En pleno Estadio Nacional, y por la Copa Chile, los azules se toparon con una noche áspera: cayeron ante su bestia negra del año, cedieron la punta exclusiva del Grupo D y se quedaron con diez por la segunda amarilla que Diego Flores le mostró a Morales tras sus reclamos. El escenario perfecto para el descargo. Y sin embargo, llegó el silencio.

¿Por qué la U prefirió callar?

Porque el caso de Javier Correa sigue dando vueltas. El delantero de Colo Colo habló de más contra Nicolás Gamboa, fue denunciado y terminó con cuatro fechas de castigo, un antecedente demasiado fresco como para repetir el libreto. En el CDA lo entendieron rápido y decidieron que la pelea se daba adentro de la cancha, no en el Tribunal.

¿Qué dijeron Gago y Tamayo?

Justo lo necesario para no comprometerse. Ni bien lo consultaron, Gago cortó el tema de raíz: “No hablo más de los árbitros, ya quedó claro, ustedes lo vieron y no pasa nada”, disparó el DT, que igual dejó ver su fastidio ante las cámaras de TNT Sports. Su capitán de ocasión, Bianneider Tamayo, calcó la postura. “Con el arbitraje no voy a opinar nada. No son temas que tengan que ver con nosotros. Nos hacemos responsables de lo que sucedió hoy en la cancha”, cerró el colombiano.
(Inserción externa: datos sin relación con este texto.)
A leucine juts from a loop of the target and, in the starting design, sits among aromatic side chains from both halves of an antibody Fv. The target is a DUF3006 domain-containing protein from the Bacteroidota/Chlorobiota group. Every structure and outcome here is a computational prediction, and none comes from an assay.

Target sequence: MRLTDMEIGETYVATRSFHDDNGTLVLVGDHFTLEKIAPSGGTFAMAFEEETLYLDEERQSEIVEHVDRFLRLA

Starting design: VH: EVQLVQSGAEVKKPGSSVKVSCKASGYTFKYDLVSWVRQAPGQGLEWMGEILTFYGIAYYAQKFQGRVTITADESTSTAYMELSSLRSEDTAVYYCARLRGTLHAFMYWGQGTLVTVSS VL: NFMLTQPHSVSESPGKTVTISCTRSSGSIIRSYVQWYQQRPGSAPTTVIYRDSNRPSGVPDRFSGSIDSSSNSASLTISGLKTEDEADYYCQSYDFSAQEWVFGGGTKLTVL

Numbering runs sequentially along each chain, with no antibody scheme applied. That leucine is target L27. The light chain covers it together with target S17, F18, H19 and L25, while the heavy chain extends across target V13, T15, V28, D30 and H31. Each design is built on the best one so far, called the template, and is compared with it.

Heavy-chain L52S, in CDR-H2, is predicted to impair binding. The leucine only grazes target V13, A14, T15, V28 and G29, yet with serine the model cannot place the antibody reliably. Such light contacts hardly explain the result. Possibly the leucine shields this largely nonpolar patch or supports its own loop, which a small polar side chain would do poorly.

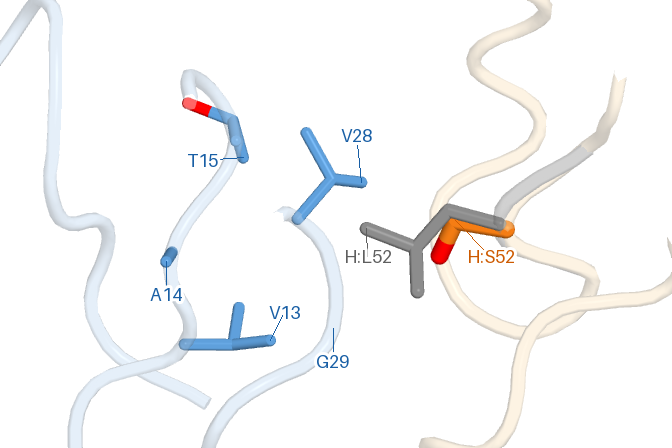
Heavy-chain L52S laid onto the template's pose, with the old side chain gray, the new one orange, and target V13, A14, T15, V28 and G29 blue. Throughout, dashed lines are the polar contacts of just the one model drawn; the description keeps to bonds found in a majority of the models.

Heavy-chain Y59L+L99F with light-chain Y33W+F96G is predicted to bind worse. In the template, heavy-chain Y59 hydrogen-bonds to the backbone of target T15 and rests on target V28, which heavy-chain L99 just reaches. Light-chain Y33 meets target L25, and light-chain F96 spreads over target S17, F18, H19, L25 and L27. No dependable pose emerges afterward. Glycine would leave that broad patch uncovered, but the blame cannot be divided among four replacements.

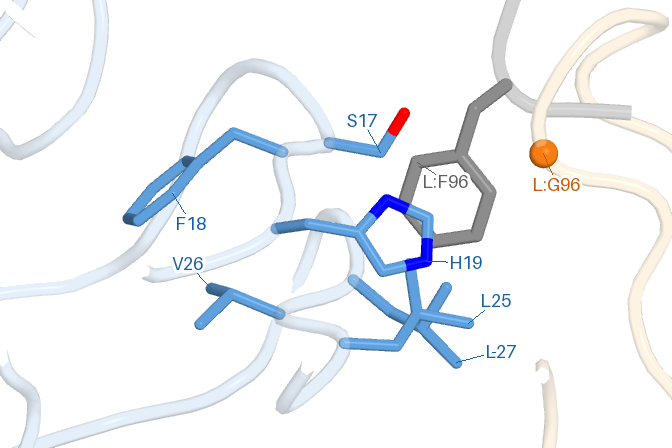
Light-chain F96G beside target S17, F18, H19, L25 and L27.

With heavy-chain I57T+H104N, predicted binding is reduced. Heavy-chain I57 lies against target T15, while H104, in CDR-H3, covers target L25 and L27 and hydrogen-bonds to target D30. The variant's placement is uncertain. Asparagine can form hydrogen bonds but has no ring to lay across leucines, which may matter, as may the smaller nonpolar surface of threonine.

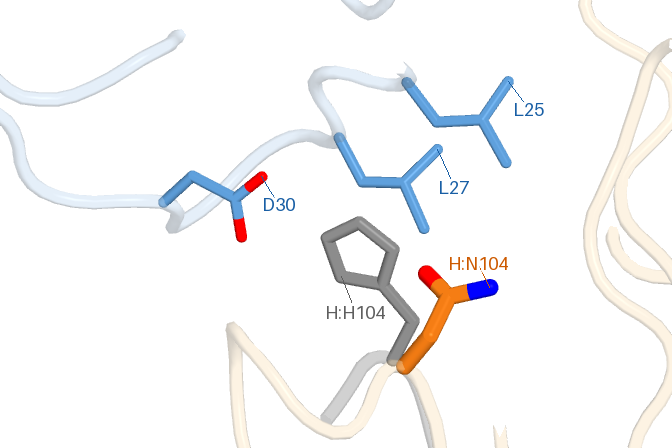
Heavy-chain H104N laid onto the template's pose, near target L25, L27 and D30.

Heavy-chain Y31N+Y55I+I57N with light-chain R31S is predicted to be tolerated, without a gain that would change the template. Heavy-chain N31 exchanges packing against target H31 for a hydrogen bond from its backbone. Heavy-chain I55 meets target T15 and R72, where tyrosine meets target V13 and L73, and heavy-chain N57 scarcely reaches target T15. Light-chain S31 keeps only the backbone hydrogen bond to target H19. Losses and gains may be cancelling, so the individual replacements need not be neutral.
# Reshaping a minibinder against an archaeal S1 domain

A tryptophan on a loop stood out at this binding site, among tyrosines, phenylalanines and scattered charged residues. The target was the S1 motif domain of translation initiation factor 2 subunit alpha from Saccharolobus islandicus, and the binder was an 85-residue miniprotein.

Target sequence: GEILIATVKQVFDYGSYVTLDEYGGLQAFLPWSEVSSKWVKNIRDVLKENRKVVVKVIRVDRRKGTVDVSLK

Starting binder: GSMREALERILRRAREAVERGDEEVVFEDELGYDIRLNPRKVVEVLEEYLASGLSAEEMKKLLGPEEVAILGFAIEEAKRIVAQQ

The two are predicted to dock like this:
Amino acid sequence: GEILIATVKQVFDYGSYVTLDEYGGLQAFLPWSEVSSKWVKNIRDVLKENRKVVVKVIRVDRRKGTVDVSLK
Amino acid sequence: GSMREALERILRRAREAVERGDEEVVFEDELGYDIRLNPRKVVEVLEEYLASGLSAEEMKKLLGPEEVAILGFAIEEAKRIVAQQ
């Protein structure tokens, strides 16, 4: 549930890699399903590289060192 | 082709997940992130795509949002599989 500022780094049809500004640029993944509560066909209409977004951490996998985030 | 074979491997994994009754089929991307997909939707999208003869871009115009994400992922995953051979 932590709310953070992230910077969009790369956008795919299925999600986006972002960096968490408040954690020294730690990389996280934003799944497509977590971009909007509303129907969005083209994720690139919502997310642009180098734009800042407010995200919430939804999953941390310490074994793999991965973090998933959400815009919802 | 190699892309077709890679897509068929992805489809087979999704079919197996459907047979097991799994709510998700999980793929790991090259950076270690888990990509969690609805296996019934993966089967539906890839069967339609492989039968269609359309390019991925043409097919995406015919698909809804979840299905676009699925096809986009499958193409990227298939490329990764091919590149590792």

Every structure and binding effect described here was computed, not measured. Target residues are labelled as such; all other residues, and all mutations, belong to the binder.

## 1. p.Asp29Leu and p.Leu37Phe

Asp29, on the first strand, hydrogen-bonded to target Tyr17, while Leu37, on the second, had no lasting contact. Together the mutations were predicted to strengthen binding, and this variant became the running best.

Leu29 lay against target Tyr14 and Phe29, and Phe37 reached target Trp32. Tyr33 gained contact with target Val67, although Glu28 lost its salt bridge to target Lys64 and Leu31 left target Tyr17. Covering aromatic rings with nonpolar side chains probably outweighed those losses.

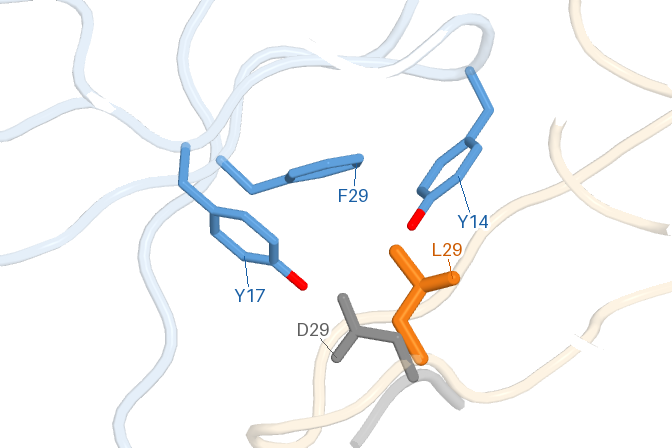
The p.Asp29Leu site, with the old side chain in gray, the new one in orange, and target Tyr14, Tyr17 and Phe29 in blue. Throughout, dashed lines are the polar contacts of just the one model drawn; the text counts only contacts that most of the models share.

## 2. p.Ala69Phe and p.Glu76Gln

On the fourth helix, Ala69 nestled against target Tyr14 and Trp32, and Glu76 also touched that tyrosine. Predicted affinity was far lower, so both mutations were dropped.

El contraste no puede ser mayor: mientras en Macul apuran una apelación para salvar a su goleador, en La Cisterna eligieron guardar silencio y ahorrarse el dolor de cabeza. Una jugada aprendida a fuerza de ver el error ajeno, con la mira puesta ahora en recuperar el rumbo antes del cierre de la fase grupal.